Kakava Hıdrellezden bir gün sonra akarsu kenarları ve ağaçlık alanlarda düzenlenen eğlencenin adıdır. Özellikle Asılbeyli köyü deresi ve bir gece önceden çalgı ve yataklarıyla eğlence yerine giden Çingeneler tarafından rağbet görmektedir. Çingenelerin çeri başı Kakava öncesinde okuduğu bir davetiye ile eğlenceyi başlatır (Kırklareli):

“Millet-i Kademe-i necipte Kıptiyânın yevm-i mesud-ı mübareki bugün. 7 Mayıs… günü sabahı gün doğmadan yarım saat, on beş dakika, üç saniye evvel edasına borçlu olduğumuz büyük ve mukaddes Hızır İlyas Bayramı’nın âyin-i davetiyesidir…”

Kaku Çingene halkının gizli bilimlere vakıf, büyü ve kehanet yapabilen cadı kadınlara verdiği isimdir.

Kalaç, Kolaç Çeşitli ayinlerin yemekleri için hazırlanan geleneksel ekmeğin adı olup, Slav halklarında şans ve bereketin sembolüdür.

Kalağı Renkli ipekten yapılan geleneksel kadın başörtüsünün adı olup, Iğdır, Kulp ve Tuzluca’da giyilmektedir (Kars)

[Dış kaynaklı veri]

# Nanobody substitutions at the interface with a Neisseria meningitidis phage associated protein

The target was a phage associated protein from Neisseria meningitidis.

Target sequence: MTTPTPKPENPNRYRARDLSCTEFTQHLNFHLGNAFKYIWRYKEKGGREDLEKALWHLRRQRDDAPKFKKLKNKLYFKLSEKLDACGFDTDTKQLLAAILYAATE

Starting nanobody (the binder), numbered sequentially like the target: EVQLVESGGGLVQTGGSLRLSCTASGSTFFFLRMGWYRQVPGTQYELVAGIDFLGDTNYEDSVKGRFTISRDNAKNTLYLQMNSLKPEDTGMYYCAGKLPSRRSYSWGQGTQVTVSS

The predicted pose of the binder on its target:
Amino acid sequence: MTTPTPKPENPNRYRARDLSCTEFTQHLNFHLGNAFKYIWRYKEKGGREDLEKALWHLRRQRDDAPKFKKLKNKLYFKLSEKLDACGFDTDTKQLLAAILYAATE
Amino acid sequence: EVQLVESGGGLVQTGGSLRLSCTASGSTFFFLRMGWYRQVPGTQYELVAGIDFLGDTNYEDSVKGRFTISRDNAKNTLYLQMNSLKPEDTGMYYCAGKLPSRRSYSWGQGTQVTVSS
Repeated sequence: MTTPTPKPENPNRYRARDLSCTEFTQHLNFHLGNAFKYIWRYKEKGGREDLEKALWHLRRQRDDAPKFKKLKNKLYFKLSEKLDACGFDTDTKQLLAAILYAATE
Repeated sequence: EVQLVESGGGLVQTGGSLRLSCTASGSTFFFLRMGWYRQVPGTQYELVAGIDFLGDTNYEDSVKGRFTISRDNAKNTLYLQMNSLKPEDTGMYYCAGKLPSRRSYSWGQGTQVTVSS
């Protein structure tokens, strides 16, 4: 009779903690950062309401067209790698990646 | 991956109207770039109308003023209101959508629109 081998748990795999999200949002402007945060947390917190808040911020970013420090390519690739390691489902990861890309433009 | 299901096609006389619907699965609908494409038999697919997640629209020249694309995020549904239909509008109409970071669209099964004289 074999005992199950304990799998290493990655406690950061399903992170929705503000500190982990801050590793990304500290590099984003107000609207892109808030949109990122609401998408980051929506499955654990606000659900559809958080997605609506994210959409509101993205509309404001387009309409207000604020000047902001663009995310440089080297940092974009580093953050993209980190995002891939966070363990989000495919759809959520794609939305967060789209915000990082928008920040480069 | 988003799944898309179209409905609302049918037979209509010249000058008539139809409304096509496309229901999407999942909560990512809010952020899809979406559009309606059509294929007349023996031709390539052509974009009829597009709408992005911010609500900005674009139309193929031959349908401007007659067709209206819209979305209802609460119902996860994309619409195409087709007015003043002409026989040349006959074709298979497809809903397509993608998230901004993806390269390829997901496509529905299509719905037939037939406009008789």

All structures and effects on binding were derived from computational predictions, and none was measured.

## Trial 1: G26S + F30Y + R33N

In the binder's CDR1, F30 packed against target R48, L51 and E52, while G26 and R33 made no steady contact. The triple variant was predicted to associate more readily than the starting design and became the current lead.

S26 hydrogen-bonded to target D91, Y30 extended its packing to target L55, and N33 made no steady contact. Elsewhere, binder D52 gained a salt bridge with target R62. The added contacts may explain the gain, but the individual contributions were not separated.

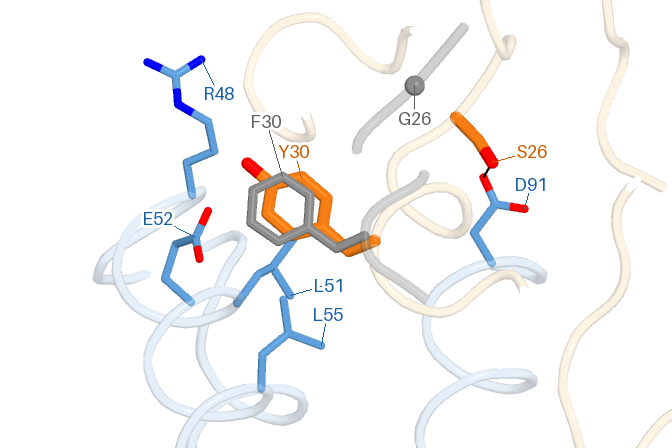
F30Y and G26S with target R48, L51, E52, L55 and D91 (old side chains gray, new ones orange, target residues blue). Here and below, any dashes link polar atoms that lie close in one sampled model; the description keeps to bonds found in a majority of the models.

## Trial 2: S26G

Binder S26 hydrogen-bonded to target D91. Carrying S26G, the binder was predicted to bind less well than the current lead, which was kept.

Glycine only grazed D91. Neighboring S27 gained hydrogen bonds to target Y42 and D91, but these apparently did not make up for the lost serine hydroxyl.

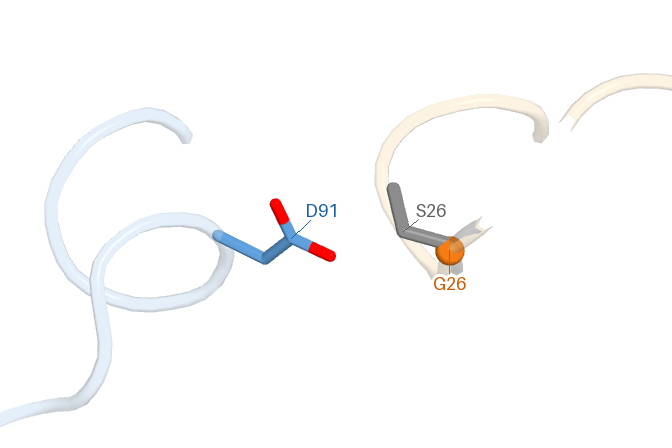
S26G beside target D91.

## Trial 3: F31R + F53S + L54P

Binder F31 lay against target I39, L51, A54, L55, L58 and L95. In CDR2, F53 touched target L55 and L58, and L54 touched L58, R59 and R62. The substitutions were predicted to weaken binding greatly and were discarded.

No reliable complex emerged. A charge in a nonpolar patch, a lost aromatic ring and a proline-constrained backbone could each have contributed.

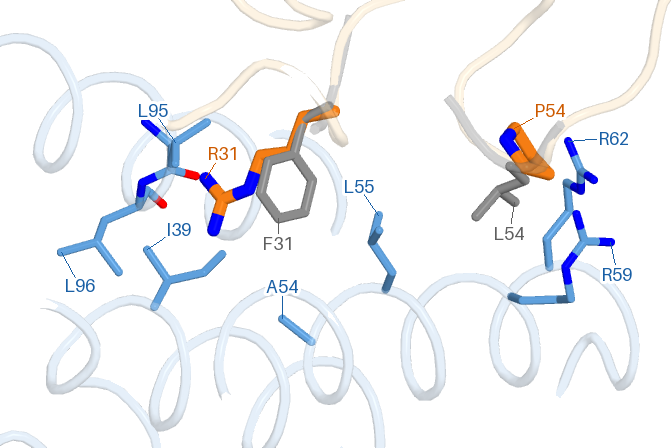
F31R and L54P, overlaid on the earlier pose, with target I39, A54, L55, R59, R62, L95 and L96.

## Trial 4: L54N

Kalat Mara, Kadın Kalesi Mardin yöresinde bulunan efsanevi bir kalenin adıdır. Mardin Beyi’nin kızı olan Marya kaledeki bir rahibe aşık olmuş ve bu yasak ilişkiden hamile kalmıştır. Gizlice doğum yapan kadının oğlunu, rahip Suriye içlerinde Amuda adlı bölgeye götürüp bırakır. Amudalılar çocuğu bulup krallarına götürünce, kral bebeği kendi oğlu gibi yetiştirir ve on yedi yaşına geldiğinde kim olduğunu bilmediği Mardin Beyinin kızıyla evlendirmek ister. Hz. Ömer, askerleriyle bölgeye geldiğinde durumu kadına bildirince Marya oğluna kavuşur dahası Ömer’in bilgeliğinden etkilenip İslam dinine geçer.

Kalçın Dağlık bölgelerde giyilen dize dek uzanan yün çorapların adıdır (Gümüşhane)

Kaldırma Kolların genellikle yukarıda yer aldığı, parmak şaklatma ve el çırpma figürlerini içeren bir halk dansının adıdır (Edirne)

Kaliforniya Adası Avrupalı denizcilerin 16. yüzyıl haritalarında Kaliforniya yarımadasının ada olarak çizildiği görülmektedir. Muhtemelen haritacılığa ait bir hata olan bu durum İspanya’da ada ile ilgili çeşitli efsanelerin ortaya çıkmasına sebep olmuştur. Garcia Ordoñez de Montalvo 1510 yılında yazdığı Las Sergas de Esplandian romanında adanın Amazonların yaşam tarzını benimsemiş erkeksiz siyah kadınlarla dolu dünyevi bir çeşit cennet olduğunu yazmıştır.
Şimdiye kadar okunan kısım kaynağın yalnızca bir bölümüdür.